At Weekend of Welcome in 2006, my group spoke with Ed Biglin, the Chief Technology Officer for CaTS, and he asked us a question. He said, “I have in my briefcase a Saint Mary’s diploma with the President’s signature, but blank lines where a name and major are waiting to be filled in. For $160,000 we can fill in all the blanks, and it’s yours. Who wants it?”

After the time we’ve had to grow as people here at Saint Mary’s, would you want it? Would you give up the time you’ve spent doing service? What about your favorite professor? Your best friends? What about your cultural experiences, Oasis dances, Outdoor Adventures trips, Church confirmations, travel abroad experiences, January Terms, movie nights, classes with the Christian Brothers, seminar discussions, and athletic events. What about everything else that didn’t necessarily come from a textbook?

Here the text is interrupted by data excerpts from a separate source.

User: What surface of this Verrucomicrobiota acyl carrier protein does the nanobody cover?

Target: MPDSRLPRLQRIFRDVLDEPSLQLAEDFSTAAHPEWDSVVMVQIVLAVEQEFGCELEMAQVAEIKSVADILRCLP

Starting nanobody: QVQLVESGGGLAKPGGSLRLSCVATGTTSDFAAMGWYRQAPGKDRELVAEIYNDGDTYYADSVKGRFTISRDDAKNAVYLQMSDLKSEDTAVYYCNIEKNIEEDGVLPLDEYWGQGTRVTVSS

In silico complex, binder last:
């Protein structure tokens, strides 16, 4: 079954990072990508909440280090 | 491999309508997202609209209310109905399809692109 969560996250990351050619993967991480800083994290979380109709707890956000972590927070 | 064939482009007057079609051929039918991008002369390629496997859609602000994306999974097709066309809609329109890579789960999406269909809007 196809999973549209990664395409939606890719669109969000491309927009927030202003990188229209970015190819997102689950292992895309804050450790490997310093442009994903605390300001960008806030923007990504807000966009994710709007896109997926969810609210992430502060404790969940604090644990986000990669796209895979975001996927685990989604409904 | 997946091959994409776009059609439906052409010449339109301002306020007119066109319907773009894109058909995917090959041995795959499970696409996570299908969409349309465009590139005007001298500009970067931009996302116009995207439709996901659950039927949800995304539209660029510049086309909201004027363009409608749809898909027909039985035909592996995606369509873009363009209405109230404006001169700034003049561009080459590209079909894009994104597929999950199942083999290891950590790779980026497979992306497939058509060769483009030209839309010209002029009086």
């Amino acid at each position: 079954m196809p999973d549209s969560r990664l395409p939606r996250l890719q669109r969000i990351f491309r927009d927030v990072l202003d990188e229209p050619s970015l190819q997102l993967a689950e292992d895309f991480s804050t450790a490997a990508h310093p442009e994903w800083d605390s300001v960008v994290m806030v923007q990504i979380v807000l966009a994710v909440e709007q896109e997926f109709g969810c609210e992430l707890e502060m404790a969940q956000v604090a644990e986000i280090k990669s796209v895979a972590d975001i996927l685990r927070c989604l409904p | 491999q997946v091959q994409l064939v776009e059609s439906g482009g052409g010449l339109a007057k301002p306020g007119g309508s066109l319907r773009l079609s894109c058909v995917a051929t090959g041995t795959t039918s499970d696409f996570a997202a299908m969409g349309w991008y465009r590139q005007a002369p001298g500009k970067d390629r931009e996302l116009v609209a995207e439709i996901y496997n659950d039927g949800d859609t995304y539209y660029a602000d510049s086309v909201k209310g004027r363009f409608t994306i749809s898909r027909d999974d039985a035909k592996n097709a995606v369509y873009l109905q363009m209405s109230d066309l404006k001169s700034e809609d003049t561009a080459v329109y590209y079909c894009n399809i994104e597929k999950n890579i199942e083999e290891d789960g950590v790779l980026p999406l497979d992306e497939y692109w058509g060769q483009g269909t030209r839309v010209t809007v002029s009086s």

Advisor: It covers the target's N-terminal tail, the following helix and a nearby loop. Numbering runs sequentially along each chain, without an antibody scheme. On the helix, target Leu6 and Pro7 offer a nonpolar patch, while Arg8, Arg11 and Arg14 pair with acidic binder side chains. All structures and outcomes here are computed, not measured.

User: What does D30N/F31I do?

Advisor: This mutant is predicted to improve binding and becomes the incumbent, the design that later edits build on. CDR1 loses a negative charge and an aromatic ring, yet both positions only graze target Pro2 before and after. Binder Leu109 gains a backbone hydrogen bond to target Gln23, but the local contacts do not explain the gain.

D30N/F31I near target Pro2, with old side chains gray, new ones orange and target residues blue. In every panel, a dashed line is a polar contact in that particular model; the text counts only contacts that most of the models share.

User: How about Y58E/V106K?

Saint Mary’s is more than just a degree, it is an experience. Nowhere on my degree will it indicate that I lived in a Brothers’ community in New Zealand and taught high school math for three months, nowhere will it show that I travelled to Houston to support the men’s basketball team in the Sweet 16, nowhere will it show that I once climbed Halfdome in a snowstorm with one of my best friends from Saint Mary’s.

My father said the fun part of life is next, and I hope he’s right. But I also hope, for each of us, that some of the fun part of life has already gone by, and that today is one of the most fun parts we’ve ever experienced.

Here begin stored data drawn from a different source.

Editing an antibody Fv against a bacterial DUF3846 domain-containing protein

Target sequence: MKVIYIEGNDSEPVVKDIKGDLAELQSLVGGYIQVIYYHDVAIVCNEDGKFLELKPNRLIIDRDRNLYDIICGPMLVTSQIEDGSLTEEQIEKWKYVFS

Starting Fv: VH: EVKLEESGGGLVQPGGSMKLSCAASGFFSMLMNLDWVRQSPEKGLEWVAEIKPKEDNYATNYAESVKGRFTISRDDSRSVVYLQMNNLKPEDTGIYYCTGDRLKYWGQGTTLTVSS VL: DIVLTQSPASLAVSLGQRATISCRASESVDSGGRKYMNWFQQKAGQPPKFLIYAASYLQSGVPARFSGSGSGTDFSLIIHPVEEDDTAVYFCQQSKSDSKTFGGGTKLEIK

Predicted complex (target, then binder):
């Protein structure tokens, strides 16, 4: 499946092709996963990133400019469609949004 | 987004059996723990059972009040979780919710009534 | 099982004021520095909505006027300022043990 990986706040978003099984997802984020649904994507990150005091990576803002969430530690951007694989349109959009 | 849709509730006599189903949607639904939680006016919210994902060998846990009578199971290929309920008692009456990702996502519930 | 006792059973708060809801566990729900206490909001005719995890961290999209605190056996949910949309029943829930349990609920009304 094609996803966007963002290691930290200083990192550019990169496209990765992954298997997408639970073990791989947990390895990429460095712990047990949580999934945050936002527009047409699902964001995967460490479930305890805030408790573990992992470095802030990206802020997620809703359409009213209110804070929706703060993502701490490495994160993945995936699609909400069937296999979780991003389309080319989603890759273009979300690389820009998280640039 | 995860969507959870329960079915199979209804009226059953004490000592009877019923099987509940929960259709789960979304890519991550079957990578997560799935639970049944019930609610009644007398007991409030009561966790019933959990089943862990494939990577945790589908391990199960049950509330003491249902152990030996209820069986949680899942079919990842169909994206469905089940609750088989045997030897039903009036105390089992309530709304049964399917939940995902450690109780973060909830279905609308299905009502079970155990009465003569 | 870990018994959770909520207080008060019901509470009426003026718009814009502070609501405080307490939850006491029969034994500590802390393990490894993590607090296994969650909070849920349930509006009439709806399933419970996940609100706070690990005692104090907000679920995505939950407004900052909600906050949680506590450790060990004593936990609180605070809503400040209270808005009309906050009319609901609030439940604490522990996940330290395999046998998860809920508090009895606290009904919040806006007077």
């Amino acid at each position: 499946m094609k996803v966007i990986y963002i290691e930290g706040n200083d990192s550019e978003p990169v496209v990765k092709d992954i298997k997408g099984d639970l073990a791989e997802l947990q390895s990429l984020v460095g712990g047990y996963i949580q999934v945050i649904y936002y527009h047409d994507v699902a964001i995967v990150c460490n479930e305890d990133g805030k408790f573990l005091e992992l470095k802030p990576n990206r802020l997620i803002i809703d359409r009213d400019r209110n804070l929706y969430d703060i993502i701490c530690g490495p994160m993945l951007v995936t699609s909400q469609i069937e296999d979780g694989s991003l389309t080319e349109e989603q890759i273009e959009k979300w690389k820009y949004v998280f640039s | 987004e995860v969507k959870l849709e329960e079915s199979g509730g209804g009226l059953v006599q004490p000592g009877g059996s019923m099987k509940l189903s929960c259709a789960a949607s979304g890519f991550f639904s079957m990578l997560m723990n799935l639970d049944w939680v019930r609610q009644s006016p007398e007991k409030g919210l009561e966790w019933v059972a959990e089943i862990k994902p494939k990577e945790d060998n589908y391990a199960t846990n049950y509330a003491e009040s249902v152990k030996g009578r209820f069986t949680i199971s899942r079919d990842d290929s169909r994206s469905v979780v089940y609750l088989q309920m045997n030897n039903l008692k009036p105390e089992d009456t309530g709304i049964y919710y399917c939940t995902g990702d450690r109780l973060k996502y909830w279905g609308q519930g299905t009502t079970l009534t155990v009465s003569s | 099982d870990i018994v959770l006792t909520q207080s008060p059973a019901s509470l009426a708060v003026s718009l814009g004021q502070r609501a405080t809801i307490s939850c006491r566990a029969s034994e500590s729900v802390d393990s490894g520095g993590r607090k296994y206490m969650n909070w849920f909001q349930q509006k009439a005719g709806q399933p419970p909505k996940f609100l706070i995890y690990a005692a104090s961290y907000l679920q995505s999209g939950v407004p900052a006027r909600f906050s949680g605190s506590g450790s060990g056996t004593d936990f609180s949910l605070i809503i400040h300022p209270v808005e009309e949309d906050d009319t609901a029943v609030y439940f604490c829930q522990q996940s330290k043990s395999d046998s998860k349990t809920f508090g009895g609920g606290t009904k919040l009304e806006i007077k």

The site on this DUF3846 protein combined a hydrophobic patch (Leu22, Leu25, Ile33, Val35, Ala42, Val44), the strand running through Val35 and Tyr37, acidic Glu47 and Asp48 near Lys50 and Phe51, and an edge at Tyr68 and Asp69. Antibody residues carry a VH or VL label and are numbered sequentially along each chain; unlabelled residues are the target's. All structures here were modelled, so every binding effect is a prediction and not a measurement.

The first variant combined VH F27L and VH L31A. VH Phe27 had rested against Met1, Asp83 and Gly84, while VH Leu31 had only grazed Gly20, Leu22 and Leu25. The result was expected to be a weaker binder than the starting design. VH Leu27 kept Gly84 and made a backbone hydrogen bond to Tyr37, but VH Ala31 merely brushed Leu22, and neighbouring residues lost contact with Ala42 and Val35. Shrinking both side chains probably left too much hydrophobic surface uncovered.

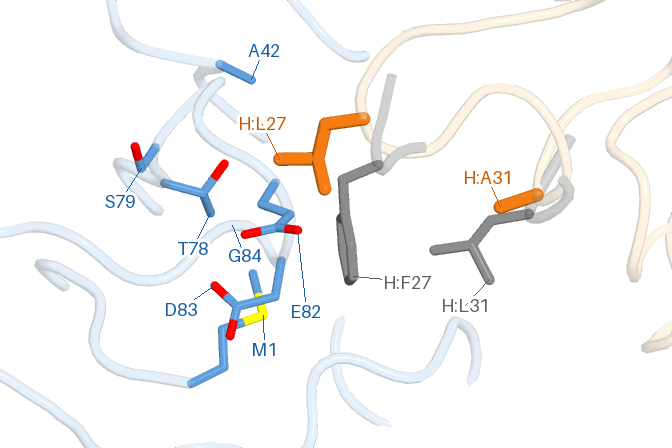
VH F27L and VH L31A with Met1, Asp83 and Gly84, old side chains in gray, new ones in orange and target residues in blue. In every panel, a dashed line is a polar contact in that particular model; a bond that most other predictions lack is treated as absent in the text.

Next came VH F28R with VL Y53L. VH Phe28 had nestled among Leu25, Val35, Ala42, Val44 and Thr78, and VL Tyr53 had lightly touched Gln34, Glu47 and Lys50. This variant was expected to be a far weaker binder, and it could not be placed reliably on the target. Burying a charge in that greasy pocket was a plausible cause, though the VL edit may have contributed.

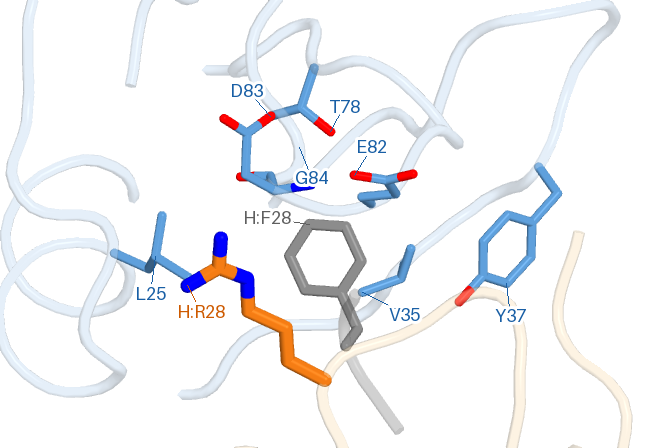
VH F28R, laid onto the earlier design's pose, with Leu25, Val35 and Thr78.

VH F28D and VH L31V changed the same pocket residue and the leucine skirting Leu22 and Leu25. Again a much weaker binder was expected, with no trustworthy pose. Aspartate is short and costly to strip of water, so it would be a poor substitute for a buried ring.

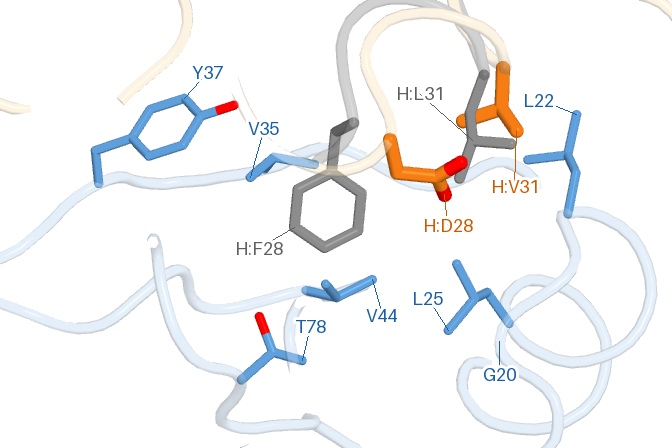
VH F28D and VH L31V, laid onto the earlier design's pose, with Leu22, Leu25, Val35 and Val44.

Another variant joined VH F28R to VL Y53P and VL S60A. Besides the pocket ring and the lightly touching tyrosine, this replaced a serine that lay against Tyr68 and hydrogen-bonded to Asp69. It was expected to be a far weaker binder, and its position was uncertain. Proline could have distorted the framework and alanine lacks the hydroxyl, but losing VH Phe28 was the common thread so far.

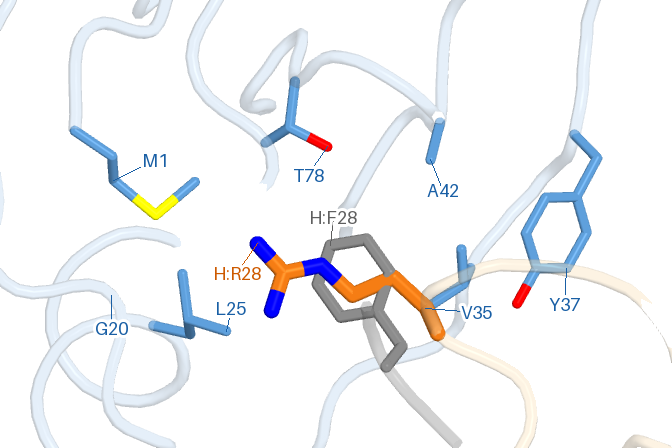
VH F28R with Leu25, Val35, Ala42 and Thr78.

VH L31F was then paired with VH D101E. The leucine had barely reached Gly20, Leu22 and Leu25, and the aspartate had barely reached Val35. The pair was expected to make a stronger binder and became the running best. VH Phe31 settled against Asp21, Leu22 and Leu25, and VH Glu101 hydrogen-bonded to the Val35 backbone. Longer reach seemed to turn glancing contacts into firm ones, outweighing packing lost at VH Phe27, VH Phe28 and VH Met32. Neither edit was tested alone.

As we now move to a new phase of our lives, I also think of the admonition my father left me with, to hang on and enjoy the ride. Life is full of obstacles, and most of us probably have no real idea what we are about to get into. Law school, grad school, med school, business, volunteering, living on our parents’ couch until we figure things out; there is a lot of uncertainty in our futures, and those uncertainties come with trials. But, as Father Souza says, these trials are life. Every time one is passed, another blocks the way. The challenge is to stop looking at life as an obstacle course and rather to see it as a roller coaster.

Like a roller coaster, life has peaks and valleys, long climbs and fast drops, sometimes it even goes upside down. These so-called obstacles are what make the roller coaster interesting. They make it what it is. When the ride finally ends, the parts we remember are the parts where we were scared or excited, startled or tossed around in our seats. They are the parts where we had to hold on the hardest and, when we look back, they’re the parts we smile about. So like my father said, “hold on and enjoy the ride.”

Now, my classmates have all been in seminar enough to be wondering at this point when I will finally get back to the original question: what does all this have to do with the point of an education? Go back to Ed Biglin’s $160,000 degree. If the point of an education were just to learn the stuff in the textbook, we would all have skipped the tests and taken the diploma.

Instead, we toughed out years of hard work so that we could have an experience, so that we could add some twists and turns to our roller coaster, and that is the point of an education. To talk about being a life-long learner, you really have to talk about roller coaster construction, because the education is in the obstacles, and you are not just on the ride, you are building it.

Before I give up this place of honor, there’s one more thing I want to say to you all. I can see behind you to all the parents, grandparents, aunties, uncles, sisters, brothers, cousins, nieces, nephews, friends and supporters sitting in the stadium, and I know that not a single person who will walk across this stage got here all by him- or her-self. Whether your parents, your high school teachers, a Saint Mary’s donor, a staff member or a professor, whoever it is, make sure that soon, before the novelty of today wears off, you call those people, you send them a card, you do what it takes to let them know how thankful you are. For my family out there, please know that I am thankful for you. And for my classmates sitting before me, this could all have been a lot different, but I enjoyed the ride. Congratulations class of 2010, and thank you.